Diamond Offshore Drilling, Inc (NYSE - DO)
Under the terms of the agreement, Diamond will be acquired by Noble Corporation plc (“Noble”) (CSE - NOBLE) (NYSE - NE). Diamond shareholders will receive 0.2316 shares of Noble, plus cash consideration of $5.65 per share for each share of Diamond stock. Upon closing, Diamond shareholders will own approximately 14.5% of Noble’s outstanding shares. The investigation concerns whether the Diamond Board breached its fiduciary duties to shareholders by failing to conduct a fair process, including whether Noble is paying fair value to shareholders of the Company.
Additional information can be found at https://www.brodskysmith.com/cases/diamond-offshore-drilling-inc-nyse/.
PowerSchool Holdings, Inc. (NYSE - PWSC)
Under the terms of the agreement, PowerSchool will be acquired by Bain Capital for $22.80 per share in cash upon completion of the proposed transaction. The transaction is valued at $5.6 billion. The investigation concerns whether the PowerSchool Board breached its fiduciary duties to shareholders by failing to conduct a fair process, including whether Bain Capital is paying fair value to shareholders of the Company.
Additional information can be found at https://www.brodskysmith.com/cases/powerschool-holdings-inc-nyse-pwsc/.
SPAR Group, Inc. (Nasdaq - SGRP)
Under the terms of the agreement, SPAR Group will be acquired by Highwire Capital (“Highwire”) for $2.50 per share in cash upon completion of the proposed transaction. The investigation concerns whether the SPAR Group Board breached its fiduciary duties to shareholders by failing to conduct a fair process, including whether Highwire is paying fair value to shareholders of the Company. For example, the deal consideration is below the 52-week high of $3.12 for the Company’s shares.

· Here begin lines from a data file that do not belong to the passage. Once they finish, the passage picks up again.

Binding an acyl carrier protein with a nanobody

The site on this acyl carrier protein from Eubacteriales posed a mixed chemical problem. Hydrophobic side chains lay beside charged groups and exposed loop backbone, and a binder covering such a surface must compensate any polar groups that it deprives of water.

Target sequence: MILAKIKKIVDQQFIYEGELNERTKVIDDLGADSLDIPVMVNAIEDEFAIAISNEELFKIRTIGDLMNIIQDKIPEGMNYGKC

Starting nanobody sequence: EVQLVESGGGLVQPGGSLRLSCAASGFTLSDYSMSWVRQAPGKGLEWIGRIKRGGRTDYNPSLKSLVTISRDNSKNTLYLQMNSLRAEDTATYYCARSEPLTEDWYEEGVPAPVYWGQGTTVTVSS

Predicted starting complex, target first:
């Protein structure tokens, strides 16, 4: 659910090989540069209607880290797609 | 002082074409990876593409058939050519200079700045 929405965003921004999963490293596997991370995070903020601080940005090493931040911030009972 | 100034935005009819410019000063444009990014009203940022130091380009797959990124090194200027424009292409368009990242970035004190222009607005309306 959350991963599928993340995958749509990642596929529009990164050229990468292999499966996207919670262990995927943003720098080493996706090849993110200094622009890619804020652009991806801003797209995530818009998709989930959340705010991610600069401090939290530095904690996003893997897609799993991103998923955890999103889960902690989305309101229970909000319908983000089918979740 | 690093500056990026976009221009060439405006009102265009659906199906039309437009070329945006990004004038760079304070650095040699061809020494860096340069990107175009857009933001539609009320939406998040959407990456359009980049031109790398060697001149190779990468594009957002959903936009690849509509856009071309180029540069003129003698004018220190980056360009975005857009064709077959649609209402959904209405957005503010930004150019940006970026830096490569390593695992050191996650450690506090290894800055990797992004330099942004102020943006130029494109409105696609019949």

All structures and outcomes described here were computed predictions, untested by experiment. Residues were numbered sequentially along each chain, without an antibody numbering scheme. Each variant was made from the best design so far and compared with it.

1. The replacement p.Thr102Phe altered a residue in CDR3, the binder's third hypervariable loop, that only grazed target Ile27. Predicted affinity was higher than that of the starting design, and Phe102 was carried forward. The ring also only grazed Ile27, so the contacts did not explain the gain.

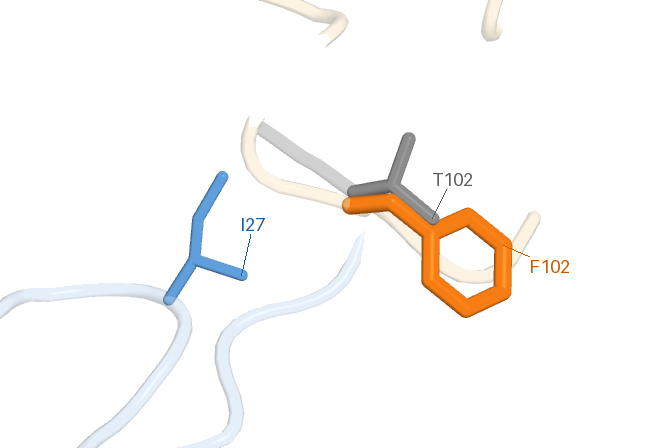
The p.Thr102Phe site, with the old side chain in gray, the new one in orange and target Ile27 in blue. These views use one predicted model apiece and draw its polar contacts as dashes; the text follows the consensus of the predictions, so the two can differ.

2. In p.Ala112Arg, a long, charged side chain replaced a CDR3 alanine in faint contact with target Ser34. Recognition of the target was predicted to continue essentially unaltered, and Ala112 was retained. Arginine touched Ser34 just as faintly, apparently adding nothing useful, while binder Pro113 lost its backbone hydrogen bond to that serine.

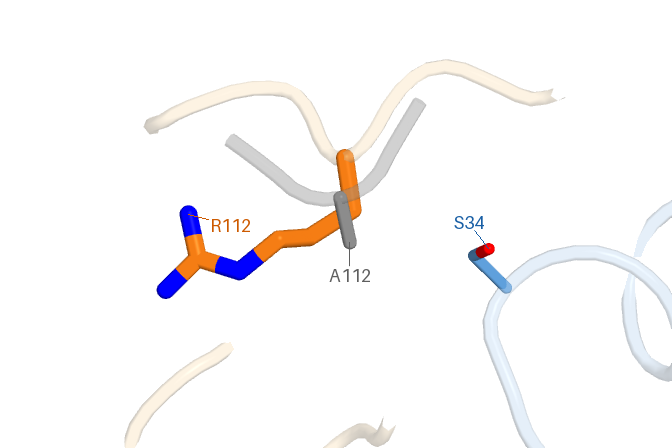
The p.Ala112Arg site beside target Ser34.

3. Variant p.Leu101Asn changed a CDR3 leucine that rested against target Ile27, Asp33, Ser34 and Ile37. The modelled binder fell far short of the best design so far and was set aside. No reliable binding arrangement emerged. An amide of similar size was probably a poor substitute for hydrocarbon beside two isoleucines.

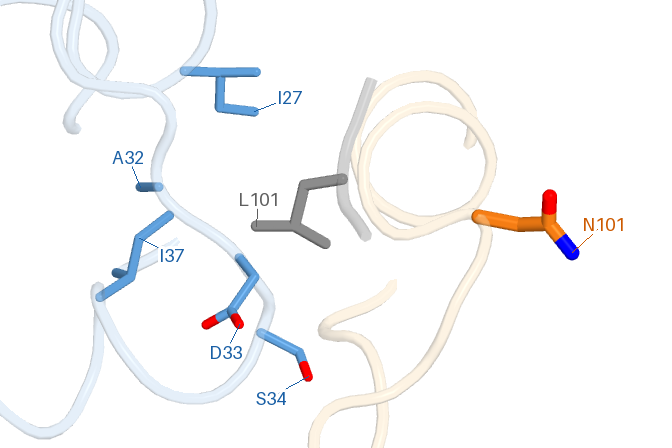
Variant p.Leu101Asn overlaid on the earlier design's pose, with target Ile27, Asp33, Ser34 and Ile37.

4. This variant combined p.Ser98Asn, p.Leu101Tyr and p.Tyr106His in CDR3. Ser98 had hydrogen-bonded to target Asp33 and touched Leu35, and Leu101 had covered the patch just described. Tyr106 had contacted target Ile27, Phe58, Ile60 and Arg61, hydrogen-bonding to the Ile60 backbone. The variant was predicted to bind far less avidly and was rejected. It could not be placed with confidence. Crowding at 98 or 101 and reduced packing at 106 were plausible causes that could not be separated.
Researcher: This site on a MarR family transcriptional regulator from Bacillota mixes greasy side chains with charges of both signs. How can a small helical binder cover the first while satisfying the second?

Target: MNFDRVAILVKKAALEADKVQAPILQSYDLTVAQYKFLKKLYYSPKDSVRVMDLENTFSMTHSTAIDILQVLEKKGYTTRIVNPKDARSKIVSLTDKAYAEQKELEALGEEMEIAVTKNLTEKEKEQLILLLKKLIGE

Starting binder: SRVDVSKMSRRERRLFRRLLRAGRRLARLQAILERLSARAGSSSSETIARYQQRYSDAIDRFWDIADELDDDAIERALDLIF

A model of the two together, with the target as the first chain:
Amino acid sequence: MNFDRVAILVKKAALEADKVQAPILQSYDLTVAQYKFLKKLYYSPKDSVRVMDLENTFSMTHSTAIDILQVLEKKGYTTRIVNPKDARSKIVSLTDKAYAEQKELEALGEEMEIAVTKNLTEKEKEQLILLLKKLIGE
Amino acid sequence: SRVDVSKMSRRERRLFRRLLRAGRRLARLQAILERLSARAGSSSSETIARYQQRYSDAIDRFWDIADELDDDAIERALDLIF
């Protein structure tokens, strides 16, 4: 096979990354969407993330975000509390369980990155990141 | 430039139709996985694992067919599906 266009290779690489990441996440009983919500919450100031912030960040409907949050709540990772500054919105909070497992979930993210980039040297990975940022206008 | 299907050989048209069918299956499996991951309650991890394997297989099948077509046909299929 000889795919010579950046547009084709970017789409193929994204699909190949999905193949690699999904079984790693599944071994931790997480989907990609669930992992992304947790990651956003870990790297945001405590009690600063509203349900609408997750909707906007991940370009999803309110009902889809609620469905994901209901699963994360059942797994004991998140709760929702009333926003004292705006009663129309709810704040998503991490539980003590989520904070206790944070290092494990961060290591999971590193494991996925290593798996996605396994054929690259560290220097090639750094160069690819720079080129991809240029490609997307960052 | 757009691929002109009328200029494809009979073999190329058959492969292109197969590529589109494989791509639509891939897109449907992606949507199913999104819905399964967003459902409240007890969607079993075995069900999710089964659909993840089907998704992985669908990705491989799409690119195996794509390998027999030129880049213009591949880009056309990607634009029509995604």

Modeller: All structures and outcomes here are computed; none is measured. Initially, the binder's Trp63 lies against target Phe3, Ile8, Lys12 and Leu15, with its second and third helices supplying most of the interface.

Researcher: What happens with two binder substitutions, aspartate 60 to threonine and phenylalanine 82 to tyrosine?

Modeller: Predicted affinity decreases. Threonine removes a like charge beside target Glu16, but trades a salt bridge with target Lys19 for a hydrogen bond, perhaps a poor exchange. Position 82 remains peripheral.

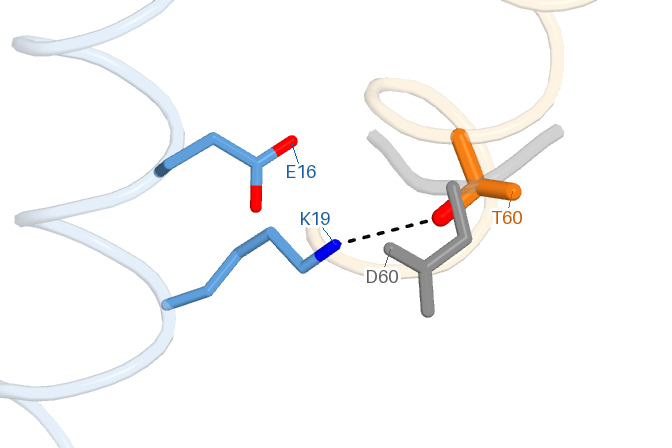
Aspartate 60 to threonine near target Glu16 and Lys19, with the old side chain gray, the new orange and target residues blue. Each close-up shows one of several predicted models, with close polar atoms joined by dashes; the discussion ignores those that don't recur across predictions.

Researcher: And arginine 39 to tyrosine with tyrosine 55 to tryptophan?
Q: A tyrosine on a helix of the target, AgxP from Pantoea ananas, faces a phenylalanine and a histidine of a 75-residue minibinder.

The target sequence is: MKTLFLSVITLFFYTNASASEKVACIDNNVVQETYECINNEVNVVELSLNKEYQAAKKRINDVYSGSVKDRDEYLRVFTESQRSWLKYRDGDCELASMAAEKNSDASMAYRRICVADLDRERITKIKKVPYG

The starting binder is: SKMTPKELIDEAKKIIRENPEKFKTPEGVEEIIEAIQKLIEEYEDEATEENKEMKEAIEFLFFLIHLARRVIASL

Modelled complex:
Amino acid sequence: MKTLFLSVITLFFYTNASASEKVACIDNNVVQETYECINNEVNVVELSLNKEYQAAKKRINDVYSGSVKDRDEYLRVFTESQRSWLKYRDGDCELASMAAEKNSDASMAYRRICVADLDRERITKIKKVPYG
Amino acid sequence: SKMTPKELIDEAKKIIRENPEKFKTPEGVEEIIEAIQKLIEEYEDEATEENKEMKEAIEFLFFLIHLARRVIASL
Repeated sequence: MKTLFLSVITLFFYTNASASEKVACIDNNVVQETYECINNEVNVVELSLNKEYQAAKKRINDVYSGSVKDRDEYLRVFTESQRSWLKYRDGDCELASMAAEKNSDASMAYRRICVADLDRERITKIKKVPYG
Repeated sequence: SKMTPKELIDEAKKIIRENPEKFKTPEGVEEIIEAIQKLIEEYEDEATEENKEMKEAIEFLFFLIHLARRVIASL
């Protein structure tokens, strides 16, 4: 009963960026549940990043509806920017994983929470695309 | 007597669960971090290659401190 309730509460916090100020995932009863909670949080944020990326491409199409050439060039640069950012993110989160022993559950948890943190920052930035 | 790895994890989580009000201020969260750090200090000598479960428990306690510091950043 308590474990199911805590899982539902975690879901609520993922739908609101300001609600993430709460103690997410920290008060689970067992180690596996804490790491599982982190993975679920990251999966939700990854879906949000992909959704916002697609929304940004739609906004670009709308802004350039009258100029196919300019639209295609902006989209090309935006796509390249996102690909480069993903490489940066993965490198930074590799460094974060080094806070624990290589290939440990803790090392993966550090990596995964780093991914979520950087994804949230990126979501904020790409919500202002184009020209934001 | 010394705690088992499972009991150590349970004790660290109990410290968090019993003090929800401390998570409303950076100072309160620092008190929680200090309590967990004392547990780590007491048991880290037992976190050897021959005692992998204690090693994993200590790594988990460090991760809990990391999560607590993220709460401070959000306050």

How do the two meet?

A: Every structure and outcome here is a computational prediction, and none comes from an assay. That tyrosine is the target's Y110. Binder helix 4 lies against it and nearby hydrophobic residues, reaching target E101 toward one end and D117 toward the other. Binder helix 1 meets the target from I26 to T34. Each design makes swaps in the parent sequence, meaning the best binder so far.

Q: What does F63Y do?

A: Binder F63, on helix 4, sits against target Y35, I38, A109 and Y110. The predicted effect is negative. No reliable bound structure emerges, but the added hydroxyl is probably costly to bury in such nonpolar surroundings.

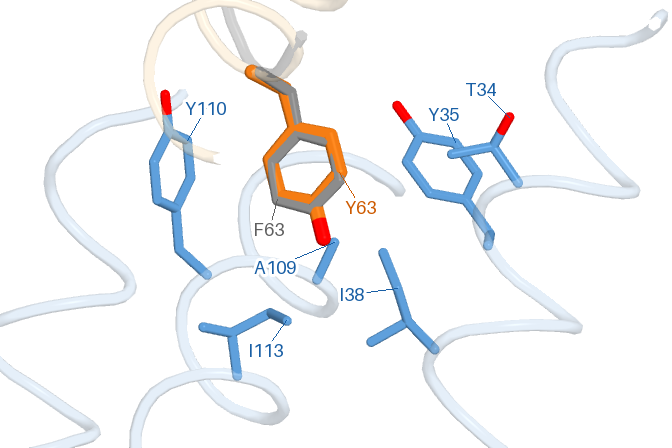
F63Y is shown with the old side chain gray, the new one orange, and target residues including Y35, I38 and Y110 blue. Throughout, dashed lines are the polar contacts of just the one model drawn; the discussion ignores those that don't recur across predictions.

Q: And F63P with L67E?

Additional information can be found at https://www.brodskysmith.com/cases/spar-group-inc-nasdaq-sgrp/.
WalkMe Ltd. (Nasdaq - WKME)
Under the terms of the agreement, WalkMe will be acquired by SAP SE (NYSE - SAP) for $14.00 per share in cash upon completion of the proposed transaction. The investigation concerns whether the WalkMe Board breached its fiduciary duties to shareholders by failing to conduct a fair process, including whether SAP is paying fair value to shareholders of the Company.